-- Task brief --
Your task is to transcribe the entries below exactly, from their first line down to the line containing "Computed backbone of", and to stop there.
□ □ □
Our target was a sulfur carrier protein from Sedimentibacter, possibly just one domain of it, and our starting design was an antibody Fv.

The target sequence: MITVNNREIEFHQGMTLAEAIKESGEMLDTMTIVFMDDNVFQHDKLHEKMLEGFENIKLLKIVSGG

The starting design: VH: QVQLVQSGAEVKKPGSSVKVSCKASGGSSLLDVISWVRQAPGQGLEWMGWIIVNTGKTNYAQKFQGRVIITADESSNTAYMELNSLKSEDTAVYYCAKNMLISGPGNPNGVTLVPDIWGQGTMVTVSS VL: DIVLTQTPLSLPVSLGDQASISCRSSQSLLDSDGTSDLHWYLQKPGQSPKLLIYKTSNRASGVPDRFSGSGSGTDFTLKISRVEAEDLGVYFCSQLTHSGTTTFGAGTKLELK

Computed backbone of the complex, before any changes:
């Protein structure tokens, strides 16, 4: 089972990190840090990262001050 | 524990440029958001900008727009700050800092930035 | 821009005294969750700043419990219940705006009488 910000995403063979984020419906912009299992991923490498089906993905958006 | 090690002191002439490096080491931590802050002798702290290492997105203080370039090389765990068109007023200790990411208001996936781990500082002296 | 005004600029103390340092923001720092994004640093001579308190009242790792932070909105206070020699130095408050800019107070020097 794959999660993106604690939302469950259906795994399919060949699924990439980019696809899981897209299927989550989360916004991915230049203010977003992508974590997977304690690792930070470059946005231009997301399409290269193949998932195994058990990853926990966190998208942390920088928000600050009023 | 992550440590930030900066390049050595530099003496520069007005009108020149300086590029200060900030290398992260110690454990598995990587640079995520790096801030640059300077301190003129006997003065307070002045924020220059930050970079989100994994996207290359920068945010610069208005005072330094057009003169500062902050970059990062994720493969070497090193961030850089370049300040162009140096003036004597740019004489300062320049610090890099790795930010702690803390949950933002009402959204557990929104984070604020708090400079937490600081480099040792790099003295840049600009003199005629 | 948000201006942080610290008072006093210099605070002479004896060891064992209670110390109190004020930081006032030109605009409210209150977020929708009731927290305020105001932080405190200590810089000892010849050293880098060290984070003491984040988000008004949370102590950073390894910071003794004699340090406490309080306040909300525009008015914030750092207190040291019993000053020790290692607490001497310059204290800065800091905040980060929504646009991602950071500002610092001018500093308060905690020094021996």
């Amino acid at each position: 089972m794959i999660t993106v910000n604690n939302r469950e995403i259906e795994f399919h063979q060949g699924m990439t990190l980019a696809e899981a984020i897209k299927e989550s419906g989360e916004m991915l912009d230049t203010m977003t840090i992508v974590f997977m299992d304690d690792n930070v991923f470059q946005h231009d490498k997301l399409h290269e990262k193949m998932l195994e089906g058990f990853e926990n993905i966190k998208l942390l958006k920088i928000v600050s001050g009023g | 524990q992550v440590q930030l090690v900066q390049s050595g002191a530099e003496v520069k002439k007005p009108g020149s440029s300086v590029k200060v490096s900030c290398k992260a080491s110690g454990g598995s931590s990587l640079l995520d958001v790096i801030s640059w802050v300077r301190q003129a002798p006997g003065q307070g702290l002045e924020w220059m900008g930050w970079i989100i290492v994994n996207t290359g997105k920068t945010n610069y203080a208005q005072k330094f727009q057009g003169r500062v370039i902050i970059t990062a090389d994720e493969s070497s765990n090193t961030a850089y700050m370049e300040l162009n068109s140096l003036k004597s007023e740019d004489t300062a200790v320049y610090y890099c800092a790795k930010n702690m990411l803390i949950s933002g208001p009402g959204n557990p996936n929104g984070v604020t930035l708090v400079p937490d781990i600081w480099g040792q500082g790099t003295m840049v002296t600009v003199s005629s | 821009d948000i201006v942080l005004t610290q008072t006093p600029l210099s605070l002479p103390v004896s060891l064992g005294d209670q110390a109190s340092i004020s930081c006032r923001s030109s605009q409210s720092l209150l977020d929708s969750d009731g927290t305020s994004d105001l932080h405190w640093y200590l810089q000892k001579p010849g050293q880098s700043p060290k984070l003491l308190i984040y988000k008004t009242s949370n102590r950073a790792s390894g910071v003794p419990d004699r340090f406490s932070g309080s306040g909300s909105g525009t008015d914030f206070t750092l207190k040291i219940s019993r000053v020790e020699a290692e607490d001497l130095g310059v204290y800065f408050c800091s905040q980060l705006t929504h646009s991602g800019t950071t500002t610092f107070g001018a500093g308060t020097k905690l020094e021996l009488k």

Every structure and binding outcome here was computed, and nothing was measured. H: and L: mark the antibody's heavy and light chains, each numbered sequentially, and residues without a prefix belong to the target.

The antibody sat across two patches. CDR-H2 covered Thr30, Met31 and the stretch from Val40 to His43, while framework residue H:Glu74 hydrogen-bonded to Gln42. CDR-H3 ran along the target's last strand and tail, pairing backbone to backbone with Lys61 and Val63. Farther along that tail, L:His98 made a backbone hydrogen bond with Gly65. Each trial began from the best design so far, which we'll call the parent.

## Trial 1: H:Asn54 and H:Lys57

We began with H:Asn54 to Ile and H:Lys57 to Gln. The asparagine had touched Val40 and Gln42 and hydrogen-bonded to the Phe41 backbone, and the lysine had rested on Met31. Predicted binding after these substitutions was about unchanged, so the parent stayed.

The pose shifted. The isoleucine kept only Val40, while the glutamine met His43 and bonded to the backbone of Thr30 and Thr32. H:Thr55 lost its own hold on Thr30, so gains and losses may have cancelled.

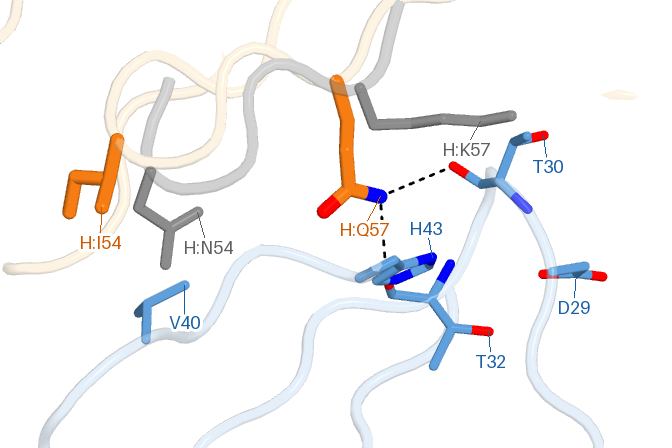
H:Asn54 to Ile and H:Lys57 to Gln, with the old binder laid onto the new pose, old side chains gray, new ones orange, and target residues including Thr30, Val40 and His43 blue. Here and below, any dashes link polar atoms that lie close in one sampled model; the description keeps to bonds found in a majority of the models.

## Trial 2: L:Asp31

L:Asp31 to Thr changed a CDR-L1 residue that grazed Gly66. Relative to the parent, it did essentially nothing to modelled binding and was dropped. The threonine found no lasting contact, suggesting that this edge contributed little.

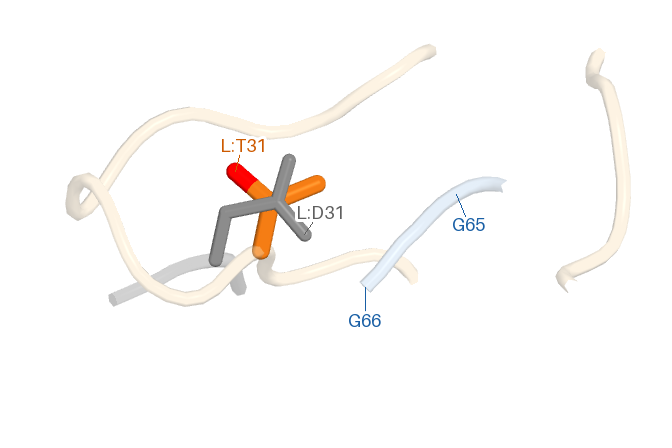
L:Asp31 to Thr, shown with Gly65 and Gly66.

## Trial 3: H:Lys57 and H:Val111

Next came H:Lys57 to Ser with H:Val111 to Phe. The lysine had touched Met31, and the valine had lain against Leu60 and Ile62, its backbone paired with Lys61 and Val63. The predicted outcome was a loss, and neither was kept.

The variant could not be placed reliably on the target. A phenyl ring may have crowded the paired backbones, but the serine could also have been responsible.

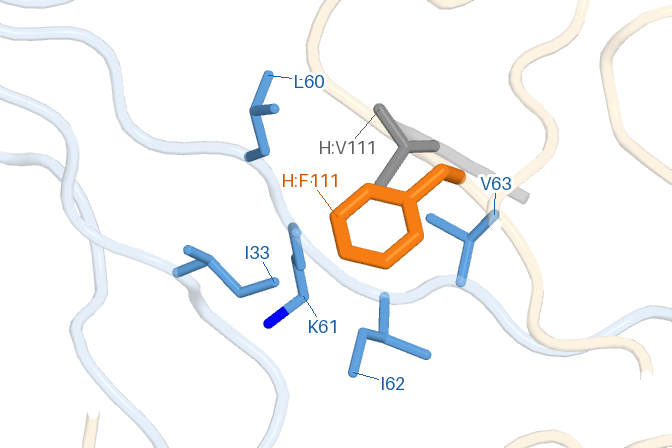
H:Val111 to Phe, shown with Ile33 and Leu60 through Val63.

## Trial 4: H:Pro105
□ □ □
-- Finished task --
Our target was a sulfur carrier protein from Sedimentibacter, possibly just one domain of it, and our starting design was an antibody Fv.

The target sequence: MITVNNREIEFHQGMTLAEAIKESGEMLDTMTIVFMDDNVFQHDKLHEKMLEGFENIKLLKIVSGG

The starting design: VH: QVQLVQSGAEVKKPGSSVKVSCKASGGSSLLDVISWVRQAPGQGLEWMGWIIVNTGKTNYAQKFQGRVIITADESSNTAYMELNSLKSEDTAVYYCAKNMLISGPGNPNGVTLVPDIWGQGTMVTVSS VL: DIVLTQTPLSLPVSLGDQASISCRSSQSLLDSDGTSDLHWYLQKPGQSPKLLIYKTSNRASGVPDRFSGSGSGTDFTLKISRVEAEDLGVYFCSQLTHSGTTTFGAGTKLELK

Computed backbone of the complex, before any changes:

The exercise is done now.